**WHAT THE EXERCISE ASKS**
Within the listing that follows, reproduce exactly the lines starting at the line with "All structures and binding" and ending at the line with "W14 lies against", inclusive, and only those. Pictures are dropped.

**DATA**
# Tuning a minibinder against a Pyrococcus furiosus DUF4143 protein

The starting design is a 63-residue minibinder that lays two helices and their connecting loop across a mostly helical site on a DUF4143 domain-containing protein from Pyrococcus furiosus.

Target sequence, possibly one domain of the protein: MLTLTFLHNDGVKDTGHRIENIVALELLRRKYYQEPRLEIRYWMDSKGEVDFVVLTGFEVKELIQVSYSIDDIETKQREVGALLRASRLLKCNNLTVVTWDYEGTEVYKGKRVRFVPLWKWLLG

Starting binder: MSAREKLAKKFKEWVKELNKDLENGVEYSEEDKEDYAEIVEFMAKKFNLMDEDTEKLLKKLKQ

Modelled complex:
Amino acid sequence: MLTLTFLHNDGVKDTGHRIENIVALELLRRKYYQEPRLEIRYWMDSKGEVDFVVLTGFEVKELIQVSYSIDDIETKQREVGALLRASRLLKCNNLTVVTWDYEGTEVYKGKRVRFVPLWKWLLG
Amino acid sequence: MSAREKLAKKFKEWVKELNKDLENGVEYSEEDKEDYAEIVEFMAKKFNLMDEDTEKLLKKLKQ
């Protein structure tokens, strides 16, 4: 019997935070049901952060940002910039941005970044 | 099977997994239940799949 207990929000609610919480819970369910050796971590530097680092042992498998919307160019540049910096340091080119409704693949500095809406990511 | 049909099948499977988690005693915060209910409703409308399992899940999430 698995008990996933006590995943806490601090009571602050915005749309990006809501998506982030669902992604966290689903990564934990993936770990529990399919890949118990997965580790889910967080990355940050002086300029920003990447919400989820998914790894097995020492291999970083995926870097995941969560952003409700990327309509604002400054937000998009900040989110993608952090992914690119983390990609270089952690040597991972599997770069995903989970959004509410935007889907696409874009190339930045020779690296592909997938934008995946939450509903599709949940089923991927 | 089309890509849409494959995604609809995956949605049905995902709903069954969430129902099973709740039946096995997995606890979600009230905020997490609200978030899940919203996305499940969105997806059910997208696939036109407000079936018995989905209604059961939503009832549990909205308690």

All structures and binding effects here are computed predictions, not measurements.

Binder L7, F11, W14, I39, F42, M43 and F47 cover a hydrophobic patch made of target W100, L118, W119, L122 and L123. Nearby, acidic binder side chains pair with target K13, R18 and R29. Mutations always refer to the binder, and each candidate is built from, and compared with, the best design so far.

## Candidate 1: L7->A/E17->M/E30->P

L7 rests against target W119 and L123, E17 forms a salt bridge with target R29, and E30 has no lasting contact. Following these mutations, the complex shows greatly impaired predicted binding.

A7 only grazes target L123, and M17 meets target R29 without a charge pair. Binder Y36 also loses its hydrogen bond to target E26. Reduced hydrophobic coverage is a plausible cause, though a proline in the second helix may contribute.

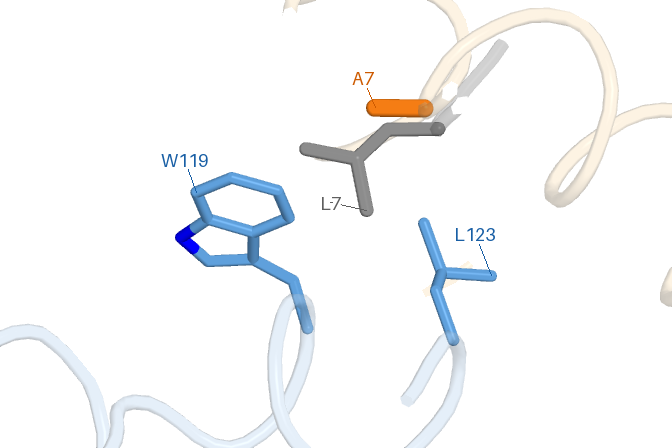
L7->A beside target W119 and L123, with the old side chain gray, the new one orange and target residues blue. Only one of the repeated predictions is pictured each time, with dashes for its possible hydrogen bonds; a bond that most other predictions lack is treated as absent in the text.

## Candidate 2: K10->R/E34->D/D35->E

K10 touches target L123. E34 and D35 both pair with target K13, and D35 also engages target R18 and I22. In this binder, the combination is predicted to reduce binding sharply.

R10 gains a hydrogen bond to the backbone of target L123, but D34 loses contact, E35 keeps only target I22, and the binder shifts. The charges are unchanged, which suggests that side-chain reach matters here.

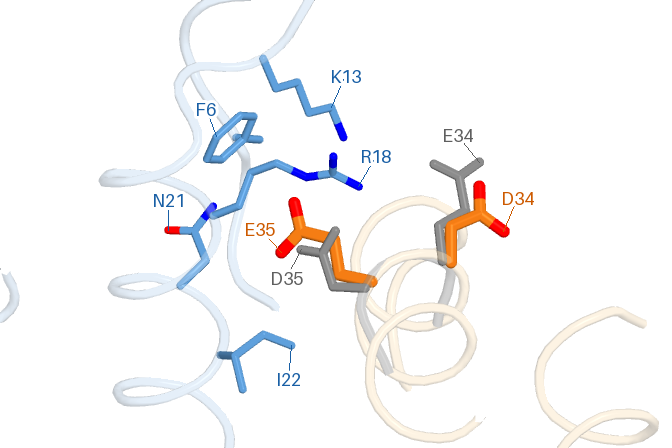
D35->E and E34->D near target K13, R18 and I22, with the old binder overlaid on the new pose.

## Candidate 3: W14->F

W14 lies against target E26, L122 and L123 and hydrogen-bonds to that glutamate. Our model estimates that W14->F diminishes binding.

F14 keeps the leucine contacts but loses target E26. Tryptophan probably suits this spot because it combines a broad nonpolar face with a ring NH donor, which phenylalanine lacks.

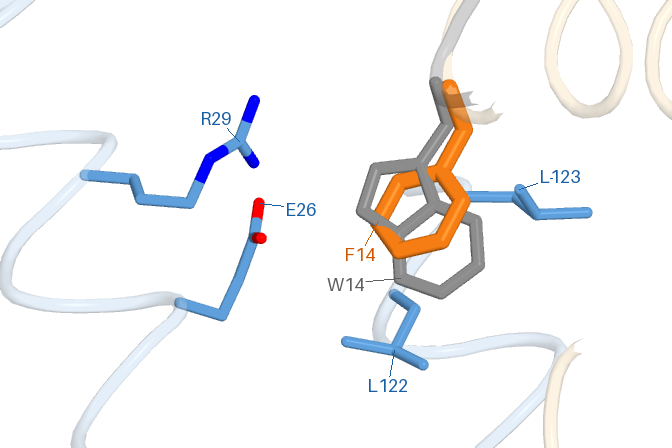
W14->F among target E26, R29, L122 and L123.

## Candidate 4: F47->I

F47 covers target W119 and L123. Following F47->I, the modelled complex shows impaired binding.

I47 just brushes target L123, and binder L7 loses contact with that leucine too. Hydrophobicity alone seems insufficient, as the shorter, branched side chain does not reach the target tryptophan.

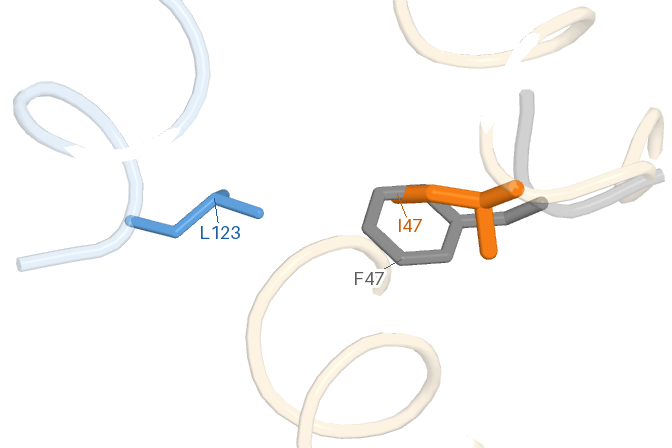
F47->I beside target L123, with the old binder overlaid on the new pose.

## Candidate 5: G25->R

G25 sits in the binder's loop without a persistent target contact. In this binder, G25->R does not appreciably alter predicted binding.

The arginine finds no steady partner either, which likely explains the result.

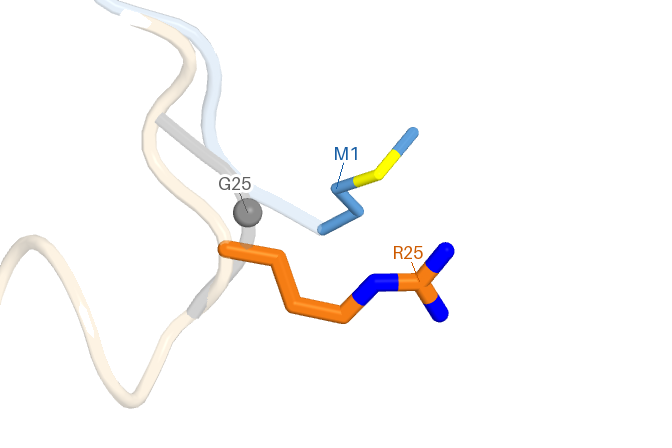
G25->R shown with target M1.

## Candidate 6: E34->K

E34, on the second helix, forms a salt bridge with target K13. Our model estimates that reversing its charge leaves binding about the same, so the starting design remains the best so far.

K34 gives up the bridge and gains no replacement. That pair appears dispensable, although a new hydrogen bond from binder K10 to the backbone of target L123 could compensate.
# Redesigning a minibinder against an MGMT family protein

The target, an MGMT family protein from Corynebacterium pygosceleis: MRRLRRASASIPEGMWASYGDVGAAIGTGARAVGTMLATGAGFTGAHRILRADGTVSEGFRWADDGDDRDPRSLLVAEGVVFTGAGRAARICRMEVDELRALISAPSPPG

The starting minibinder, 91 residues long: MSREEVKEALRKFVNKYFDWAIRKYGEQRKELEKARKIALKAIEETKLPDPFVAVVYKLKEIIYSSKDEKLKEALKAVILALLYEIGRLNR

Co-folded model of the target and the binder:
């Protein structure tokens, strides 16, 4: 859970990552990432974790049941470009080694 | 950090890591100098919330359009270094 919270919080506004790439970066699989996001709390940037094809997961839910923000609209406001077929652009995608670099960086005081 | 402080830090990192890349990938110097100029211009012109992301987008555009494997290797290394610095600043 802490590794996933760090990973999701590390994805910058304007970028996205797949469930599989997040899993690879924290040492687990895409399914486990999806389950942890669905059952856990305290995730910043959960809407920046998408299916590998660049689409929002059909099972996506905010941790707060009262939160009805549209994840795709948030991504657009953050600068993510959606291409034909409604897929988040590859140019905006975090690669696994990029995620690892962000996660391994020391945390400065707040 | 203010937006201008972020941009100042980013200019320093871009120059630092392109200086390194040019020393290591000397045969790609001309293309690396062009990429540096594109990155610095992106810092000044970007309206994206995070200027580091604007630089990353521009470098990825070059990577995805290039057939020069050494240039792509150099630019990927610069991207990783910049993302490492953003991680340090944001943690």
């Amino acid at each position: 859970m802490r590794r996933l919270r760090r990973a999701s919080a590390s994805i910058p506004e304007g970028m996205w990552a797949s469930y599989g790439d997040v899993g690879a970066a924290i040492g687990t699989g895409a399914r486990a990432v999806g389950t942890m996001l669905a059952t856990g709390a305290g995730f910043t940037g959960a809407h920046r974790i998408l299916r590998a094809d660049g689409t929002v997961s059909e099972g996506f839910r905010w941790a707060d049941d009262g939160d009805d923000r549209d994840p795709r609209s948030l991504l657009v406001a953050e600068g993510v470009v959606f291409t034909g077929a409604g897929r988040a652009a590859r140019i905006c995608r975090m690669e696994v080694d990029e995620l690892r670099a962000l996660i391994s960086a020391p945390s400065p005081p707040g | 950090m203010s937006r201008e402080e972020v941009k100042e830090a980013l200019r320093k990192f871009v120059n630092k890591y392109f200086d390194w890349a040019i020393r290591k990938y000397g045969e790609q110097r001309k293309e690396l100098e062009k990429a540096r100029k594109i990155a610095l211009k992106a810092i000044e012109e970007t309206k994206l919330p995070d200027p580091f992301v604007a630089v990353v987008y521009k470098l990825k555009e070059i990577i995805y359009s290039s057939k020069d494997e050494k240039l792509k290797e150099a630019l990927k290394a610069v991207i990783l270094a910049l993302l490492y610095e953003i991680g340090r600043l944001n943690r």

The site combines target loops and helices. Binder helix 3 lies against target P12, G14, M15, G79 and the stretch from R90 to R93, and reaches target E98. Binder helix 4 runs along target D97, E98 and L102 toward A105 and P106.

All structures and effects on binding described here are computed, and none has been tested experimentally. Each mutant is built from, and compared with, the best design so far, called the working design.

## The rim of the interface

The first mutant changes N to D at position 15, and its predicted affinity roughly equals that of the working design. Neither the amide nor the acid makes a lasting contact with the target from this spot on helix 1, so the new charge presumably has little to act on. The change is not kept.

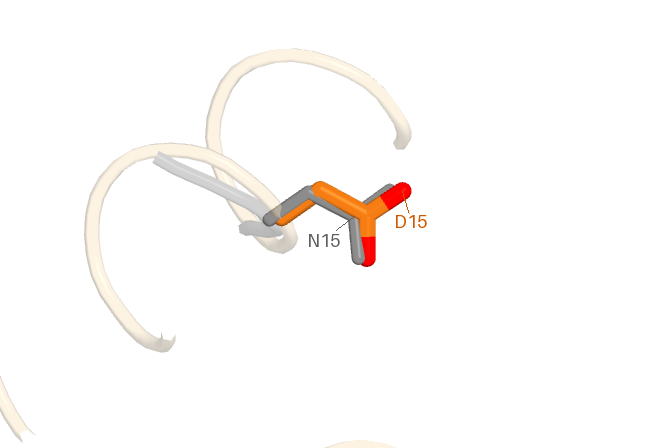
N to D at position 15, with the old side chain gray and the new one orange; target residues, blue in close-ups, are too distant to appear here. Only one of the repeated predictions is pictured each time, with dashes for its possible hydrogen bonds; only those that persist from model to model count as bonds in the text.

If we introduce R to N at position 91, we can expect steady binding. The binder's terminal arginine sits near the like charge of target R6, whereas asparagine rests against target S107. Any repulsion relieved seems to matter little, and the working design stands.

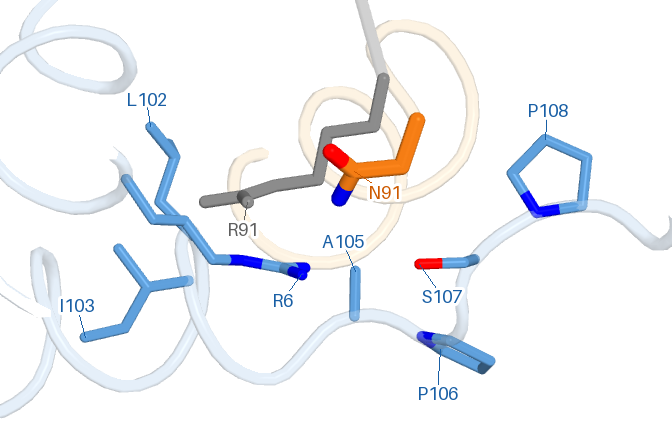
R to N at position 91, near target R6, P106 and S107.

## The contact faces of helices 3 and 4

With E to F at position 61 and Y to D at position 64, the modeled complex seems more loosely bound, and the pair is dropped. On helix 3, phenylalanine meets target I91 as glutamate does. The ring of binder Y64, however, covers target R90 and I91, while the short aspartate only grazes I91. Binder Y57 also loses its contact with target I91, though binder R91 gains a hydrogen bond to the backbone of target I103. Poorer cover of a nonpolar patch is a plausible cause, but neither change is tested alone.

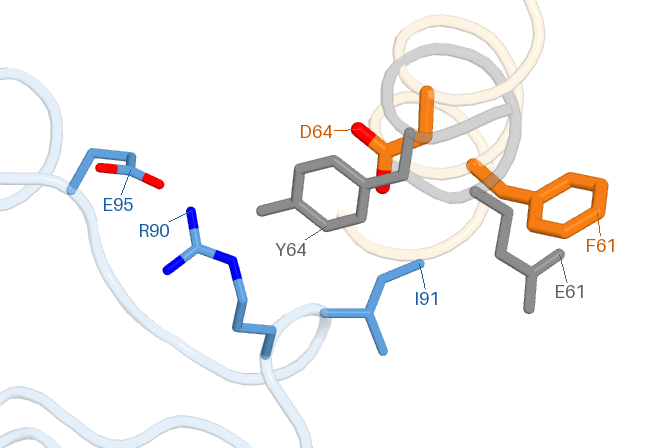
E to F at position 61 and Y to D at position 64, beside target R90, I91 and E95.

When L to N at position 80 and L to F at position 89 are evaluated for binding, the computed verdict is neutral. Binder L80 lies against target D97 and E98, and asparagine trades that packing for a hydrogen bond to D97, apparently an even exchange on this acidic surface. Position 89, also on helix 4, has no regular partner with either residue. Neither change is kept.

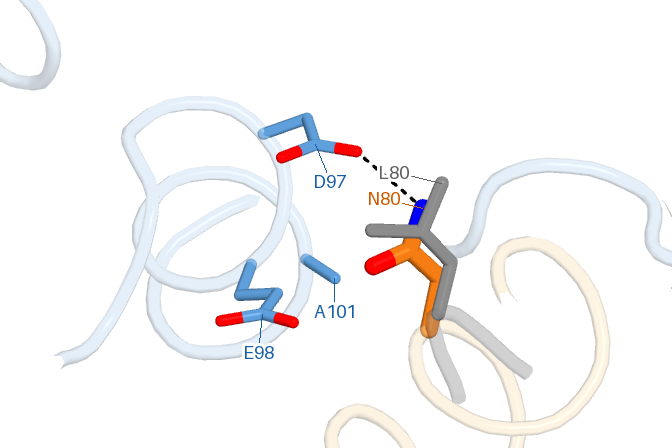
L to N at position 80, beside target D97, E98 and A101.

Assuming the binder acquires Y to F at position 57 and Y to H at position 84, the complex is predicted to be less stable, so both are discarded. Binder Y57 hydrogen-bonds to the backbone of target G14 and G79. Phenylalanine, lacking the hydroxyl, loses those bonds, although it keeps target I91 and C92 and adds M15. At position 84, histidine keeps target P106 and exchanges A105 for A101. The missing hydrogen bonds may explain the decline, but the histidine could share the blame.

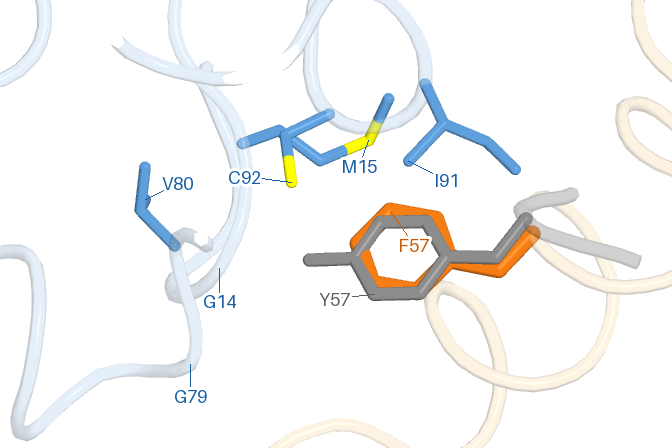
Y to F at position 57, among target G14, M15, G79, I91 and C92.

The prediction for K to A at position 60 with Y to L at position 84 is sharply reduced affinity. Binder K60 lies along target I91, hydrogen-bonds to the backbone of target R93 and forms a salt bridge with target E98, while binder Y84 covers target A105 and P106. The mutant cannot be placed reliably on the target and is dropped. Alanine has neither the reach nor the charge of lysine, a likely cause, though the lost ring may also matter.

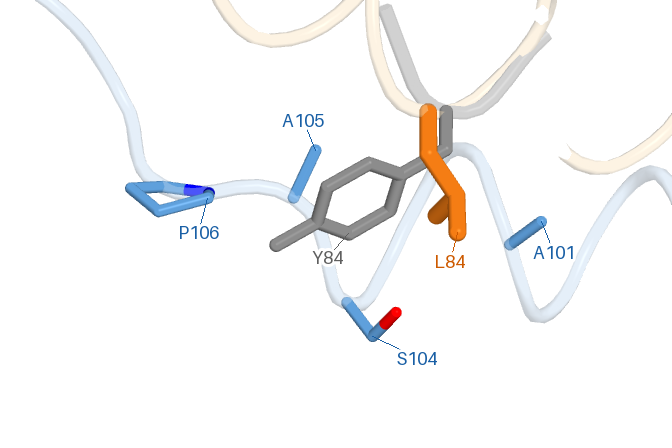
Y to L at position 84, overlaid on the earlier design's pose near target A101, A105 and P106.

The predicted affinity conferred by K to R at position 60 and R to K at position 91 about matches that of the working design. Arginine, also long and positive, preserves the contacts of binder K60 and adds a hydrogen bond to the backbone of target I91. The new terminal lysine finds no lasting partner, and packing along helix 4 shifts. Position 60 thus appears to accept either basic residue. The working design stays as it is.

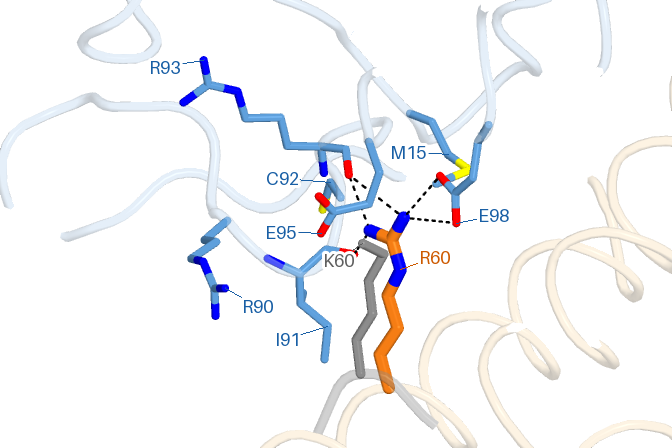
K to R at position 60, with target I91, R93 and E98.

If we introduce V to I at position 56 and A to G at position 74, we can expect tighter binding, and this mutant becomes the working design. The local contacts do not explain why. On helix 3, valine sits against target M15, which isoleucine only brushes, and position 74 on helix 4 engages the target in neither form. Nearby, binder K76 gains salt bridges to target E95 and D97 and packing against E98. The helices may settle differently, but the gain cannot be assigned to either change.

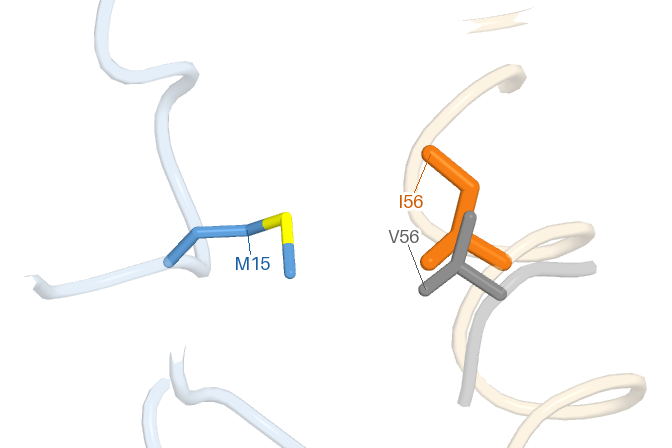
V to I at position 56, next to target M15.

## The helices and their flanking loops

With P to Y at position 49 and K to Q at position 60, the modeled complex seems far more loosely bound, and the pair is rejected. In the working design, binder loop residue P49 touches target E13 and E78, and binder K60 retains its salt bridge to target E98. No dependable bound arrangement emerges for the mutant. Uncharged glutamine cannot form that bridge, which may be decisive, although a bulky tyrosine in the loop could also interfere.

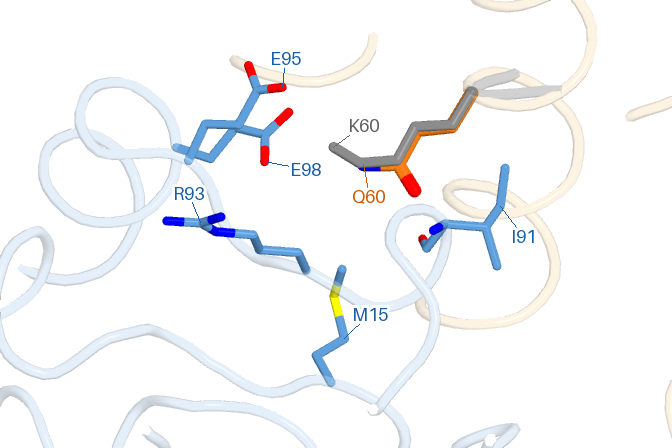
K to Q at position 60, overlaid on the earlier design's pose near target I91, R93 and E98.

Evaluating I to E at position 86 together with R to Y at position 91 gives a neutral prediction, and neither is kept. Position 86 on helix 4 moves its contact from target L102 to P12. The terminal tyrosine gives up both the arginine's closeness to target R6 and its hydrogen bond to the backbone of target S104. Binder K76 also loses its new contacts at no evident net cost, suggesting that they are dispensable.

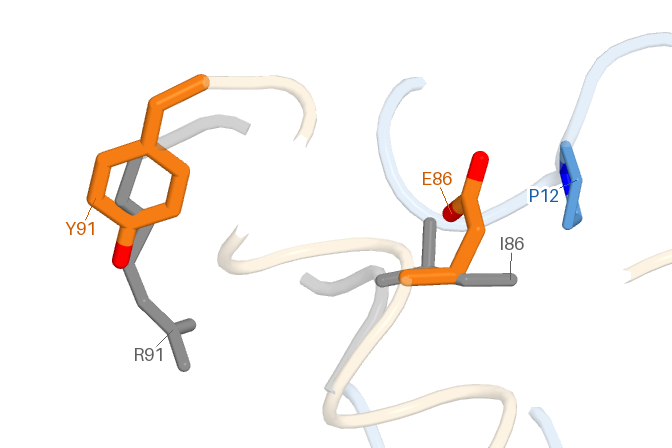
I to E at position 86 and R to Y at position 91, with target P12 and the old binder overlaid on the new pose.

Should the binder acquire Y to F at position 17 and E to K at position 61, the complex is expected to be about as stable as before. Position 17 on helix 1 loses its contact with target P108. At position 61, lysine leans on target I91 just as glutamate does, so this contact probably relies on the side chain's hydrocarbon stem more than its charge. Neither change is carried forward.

**RESULT**
All structures and binding effects here are computed predictions, not measurements.

Binder L7, F11, W14, I39, F42, M43 and F47 cover a hydrophobic patch made of target W100, L118, W119, L122 and L123. Nearby, acidic binder side chains pair with target K13, R18 and R29. Mutations always refer to the binder, and each candidate is built from, and compared with, the best design so far.

## Candidate 1: L7->A/E17->M/E30->P

L7 rests against target W119 and L123, E17 forms a salt bridge with target R29, and E30 has no lasting contact. Following these mutations, the complex shows greatly impaired predicted binding.

A7 only grazes target L123, and M17 meets target R29 without a charge pair. Binder Y36 also loses its hydrogen bond to target E26. Reduced hydrophobic coverage is a plausible cause, though a proline in the second helix may contribute.

L7->A beside target W119 and L123, with the old side chain gray, the new one orange and target residues blue. Only one of the repeated predictions is pictured each time, with dashes for its possible hydrogen bonds; a bond that most other predictions lack is treated as absent in the text.

## Candidate 2: K10->R/E34->D/D35->E

K10 touches target L123. E34 and D35 both pair with target K13, and D35 also engages target R18 and I22. In this binder, the combination is predicted to reduce binding sharply.

R10 gains a hydrogen bond to the backbone of target L123, but D34 loses contact, E35 keeps only target I22, and the binder shifts. The charges are unchanged, which suggests that side-chain reach matters here.

D35->E and E34->D near target K13, R18 and I22, with the old binder overlaid on the new pose.

## Candidate 3: W14->F

W14 lies against target E26, L122 and L123 and hydrogen-bonds to that glutamate. Our model estimates that W14->F diminishes binding.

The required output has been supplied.